Trick of the Light, the sequel to Shadow of the Moon, begins several months after the events in Shadow of the Moon. The story opens by reminding the reader of the main characters from the previous book and introducing Billie. It is not necessary to have read Shadow of the Moon to enjoy Trick of the Light as the events are explained well enough at the beginning.
The characters are incredibly well done once again. The main focus of the story is on Sherman and Billie. Sherman is a loner at a new school and is getting a lot of attention from Billie. She may be a bully, or she may like him, and Sherman can't decide which is worse. Billie appears to have 12 brothers who all do incredible things, a situation which gives her a lot of knowledge in different areas. After Sherman finds out that Billie is Gifted but also has a learning disability, he wonders if her brothers even exist or if she is really incredibly smart. Billie and Sherman really complement each other throughout the story. They are quite realistic characters who also act their age. They are brave, but they are still 12-years-old.
Marina Cohen's writing is excellent. The story flows through the vivid settings and brings in characters that are described minimally but with great thoroughness.
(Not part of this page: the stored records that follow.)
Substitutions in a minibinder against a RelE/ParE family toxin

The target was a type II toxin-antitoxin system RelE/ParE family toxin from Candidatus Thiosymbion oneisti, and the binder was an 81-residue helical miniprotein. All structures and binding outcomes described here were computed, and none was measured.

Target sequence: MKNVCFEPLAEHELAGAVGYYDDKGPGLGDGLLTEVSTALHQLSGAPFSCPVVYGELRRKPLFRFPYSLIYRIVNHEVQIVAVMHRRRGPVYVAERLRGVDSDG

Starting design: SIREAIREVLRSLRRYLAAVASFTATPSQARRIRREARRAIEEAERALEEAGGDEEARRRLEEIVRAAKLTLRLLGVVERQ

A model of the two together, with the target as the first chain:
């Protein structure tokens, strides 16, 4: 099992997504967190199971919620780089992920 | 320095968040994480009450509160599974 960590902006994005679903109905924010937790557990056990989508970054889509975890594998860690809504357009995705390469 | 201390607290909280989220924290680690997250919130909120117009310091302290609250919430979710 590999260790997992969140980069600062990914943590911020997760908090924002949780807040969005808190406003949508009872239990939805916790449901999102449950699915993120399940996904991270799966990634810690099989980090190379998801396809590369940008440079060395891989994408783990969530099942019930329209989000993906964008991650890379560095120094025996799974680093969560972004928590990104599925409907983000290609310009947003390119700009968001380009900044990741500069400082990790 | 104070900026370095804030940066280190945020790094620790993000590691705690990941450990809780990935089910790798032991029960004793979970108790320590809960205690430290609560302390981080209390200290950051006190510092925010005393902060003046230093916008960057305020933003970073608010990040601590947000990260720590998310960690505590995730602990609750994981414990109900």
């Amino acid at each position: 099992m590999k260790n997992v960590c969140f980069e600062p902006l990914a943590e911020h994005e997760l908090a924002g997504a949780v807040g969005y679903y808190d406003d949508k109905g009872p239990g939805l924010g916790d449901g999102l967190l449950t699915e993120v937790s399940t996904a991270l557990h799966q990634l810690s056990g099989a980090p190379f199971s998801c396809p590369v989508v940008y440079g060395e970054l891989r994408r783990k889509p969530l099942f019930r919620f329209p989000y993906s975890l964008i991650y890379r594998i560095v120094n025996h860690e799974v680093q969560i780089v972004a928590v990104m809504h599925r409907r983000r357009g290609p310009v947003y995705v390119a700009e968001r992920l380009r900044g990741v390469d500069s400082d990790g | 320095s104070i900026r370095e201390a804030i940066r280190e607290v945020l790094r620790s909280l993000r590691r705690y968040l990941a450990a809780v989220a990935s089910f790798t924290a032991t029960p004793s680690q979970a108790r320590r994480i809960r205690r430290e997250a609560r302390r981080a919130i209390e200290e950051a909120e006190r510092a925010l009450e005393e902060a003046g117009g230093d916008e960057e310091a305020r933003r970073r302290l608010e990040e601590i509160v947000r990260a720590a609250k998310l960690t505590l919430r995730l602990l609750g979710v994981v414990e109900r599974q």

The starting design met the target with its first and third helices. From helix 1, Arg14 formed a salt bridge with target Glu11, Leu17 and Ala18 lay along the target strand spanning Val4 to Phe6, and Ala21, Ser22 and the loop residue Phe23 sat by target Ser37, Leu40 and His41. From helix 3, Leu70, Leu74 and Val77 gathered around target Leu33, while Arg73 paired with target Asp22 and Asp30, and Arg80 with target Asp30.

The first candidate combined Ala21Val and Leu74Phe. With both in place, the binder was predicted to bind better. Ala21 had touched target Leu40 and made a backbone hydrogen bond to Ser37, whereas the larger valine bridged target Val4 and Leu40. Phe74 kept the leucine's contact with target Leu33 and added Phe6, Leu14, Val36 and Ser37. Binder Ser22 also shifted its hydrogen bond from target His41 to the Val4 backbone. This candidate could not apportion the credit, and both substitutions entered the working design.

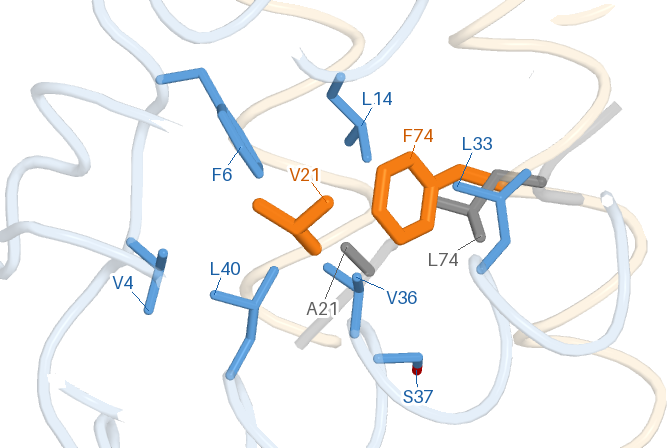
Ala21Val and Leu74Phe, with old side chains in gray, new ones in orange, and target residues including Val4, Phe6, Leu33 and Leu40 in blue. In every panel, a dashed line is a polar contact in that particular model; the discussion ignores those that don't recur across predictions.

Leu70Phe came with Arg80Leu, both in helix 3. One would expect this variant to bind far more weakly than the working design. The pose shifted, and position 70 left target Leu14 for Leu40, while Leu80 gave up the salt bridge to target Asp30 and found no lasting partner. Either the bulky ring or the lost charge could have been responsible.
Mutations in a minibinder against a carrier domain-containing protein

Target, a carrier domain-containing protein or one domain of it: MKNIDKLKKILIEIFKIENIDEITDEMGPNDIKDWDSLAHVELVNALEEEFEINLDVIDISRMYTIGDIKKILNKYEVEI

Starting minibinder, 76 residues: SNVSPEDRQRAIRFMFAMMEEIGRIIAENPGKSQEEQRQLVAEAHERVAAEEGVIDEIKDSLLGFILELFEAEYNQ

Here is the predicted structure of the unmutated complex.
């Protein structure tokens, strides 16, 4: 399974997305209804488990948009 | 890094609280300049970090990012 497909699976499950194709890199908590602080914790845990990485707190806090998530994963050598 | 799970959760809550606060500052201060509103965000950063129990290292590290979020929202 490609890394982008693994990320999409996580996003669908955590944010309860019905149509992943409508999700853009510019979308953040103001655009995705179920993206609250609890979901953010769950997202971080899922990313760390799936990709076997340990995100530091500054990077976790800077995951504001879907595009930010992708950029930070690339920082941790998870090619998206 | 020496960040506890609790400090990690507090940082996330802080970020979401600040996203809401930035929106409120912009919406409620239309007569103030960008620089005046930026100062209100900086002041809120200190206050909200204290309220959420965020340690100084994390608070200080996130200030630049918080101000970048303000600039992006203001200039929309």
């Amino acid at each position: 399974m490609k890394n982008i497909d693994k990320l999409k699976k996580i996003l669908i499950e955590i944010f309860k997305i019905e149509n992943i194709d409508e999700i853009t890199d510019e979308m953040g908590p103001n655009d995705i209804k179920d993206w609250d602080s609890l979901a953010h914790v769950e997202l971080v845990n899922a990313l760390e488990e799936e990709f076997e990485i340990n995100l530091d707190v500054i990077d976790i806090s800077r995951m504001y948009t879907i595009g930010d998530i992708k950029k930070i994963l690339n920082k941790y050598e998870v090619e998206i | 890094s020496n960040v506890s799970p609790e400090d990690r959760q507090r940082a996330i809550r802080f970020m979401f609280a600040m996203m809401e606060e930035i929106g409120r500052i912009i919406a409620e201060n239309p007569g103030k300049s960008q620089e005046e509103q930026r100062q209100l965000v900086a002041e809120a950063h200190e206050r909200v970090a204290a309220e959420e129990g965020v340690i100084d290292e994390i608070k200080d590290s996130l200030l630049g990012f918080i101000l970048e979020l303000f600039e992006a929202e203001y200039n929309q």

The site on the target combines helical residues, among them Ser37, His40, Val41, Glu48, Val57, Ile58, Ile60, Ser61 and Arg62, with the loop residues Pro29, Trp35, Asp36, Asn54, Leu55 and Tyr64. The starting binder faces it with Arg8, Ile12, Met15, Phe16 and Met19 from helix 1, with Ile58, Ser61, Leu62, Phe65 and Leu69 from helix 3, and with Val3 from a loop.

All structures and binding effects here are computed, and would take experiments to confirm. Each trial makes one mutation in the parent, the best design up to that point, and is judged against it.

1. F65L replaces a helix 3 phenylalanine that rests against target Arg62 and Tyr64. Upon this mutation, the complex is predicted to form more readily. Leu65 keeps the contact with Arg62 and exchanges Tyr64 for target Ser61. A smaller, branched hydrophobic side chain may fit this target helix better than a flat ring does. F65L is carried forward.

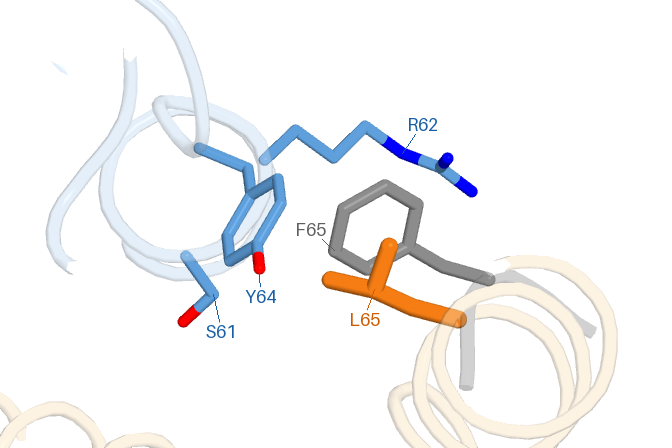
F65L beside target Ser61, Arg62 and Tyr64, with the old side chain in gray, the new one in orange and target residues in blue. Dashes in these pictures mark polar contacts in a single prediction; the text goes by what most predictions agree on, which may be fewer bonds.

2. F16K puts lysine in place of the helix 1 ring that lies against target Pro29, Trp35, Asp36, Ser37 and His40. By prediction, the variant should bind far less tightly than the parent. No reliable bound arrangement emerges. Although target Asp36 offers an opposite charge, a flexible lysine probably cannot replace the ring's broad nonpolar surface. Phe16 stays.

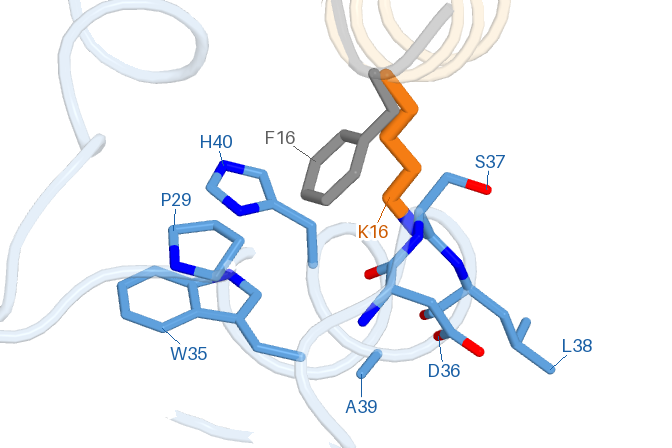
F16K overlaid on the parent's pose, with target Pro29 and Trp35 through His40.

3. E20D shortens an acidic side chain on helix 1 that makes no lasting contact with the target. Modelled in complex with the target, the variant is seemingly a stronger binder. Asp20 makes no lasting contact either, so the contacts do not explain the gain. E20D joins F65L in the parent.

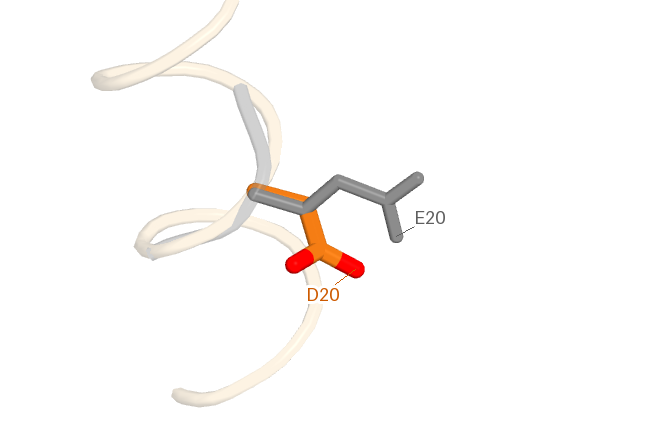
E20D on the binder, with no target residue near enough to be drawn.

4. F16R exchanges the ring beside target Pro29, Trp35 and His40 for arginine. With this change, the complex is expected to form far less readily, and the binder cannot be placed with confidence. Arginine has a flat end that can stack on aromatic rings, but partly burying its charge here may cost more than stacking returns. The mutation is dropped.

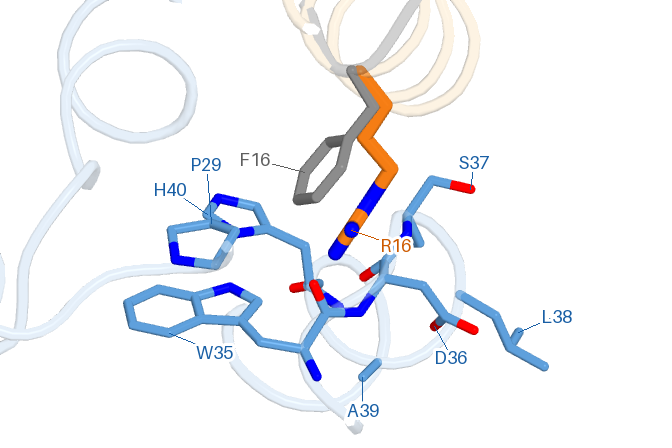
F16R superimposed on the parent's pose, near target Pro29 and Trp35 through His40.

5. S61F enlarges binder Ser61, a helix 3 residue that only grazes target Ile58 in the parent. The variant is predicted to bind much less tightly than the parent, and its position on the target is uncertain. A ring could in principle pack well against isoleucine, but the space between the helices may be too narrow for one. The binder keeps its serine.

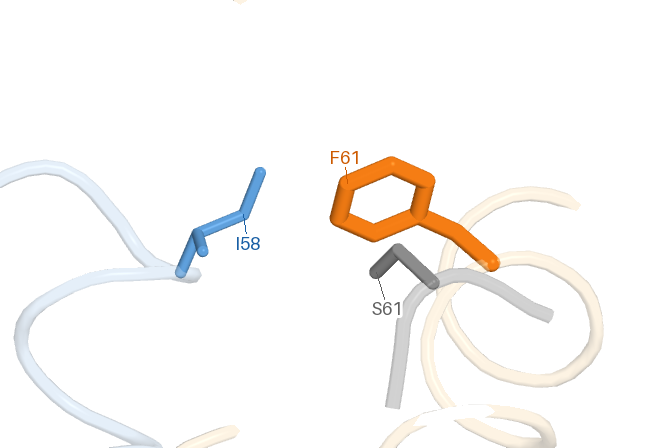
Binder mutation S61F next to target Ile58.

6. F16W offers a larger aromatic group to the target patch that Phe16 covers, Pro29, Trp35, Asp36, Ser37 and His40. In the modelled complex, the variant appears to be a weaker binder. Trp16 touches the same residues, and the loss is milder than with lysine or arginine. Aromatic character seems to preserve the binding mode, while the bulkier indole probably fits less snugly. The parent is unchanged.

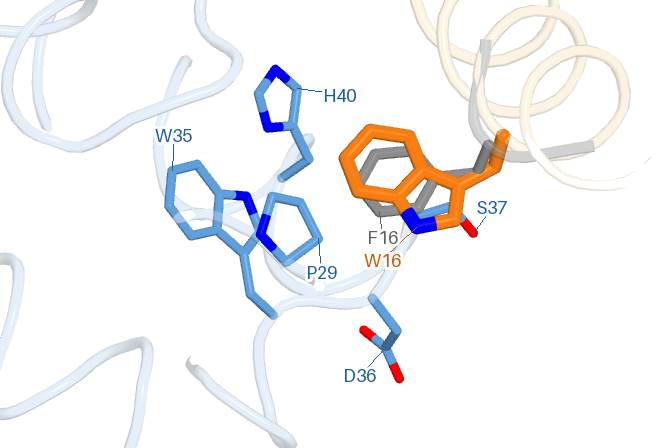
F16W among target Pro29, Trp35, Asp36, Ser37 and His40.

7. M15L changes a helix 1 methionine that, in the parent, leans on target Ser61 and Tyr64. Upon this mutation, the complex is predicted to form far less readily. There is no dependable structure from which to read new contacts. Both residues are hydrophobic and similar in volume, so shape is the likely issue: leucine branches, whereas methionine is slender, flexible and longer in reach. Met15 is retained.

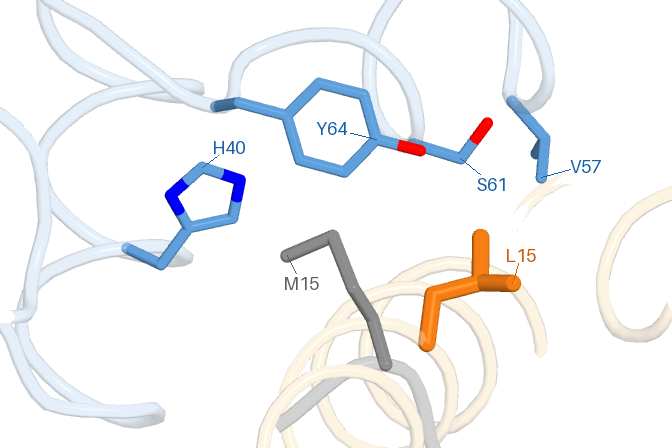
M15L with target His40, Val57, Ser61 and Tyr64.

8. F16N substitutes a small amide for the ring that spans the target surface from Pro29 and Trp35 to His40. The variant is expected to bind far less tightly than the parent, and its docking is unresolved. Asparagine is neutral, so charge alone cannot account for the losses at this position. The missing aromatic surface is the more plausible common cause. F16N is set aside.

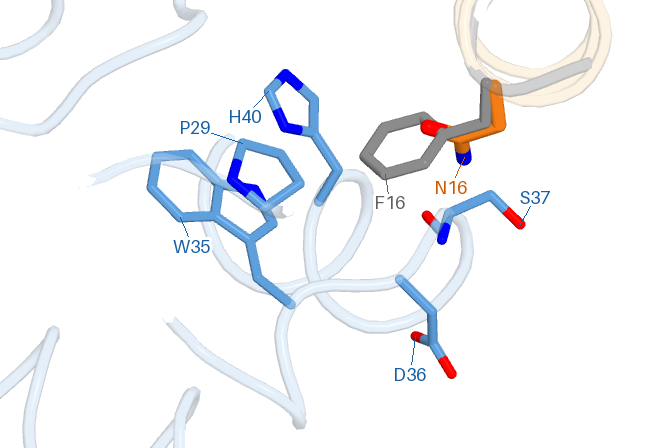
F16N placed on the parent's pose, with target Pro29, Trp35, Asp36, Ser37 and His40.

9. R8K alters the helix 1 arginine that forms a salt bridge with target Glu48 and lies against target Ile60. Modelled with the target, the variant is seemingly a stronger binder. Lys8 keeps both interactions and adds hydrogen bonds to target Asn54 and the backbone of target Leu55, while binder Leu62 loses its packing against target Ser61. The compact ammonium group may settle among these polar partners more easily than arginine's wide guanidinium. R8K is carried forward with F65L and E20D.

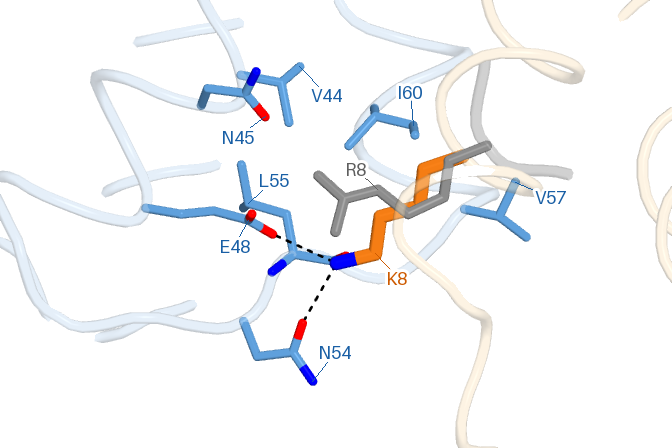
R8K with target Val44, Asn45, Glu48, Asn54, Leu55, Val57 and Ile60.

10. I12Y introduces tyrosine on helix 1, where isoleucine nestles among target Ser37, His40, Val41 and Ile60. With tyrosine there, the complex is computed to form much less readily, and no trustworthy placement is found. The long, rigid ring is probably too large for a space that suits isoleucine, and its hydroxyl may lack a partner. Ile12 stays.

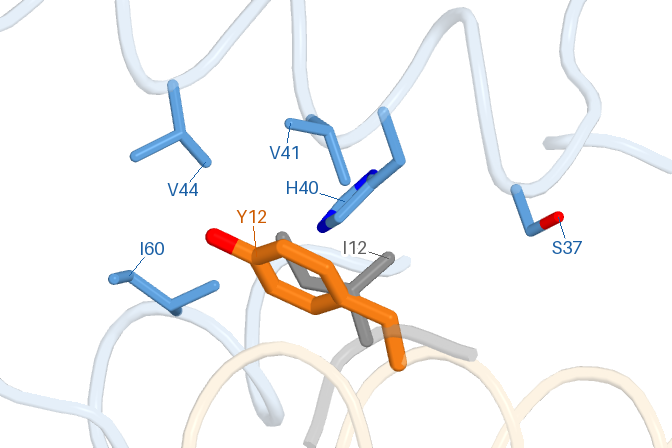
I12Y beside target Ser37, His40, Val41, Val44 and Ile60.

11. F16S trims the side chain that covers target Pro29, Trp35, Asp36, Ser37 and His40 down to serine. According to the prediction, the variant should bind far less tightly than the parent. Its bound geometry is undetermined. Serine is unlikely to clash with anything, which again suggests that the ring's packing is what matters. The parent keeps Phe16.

Long descriptions are not necessary because Cohen can make smaller ones much more effective. The reader is easily able to picture the settings, characters and events in their mind. The characters encountered in Halfworld are not always standard fantasy characters and are not the same as those in Shadow of the Moon. In addition, Marina Cohen is not afraid to use language. Many authors would refer to a spider's jaws, not their chelicerae. Language like this shows the strength of Cohen's writing.
Trick of the Light is an excellent and captivating sequel to Shadow of the Moon and will be enjoyed by anyone who likes fantasy.
Daphne Hamilton-Nagorsen is a graduate of the School of Library, Archival and Information Studies at UBC, Vancouver, BC.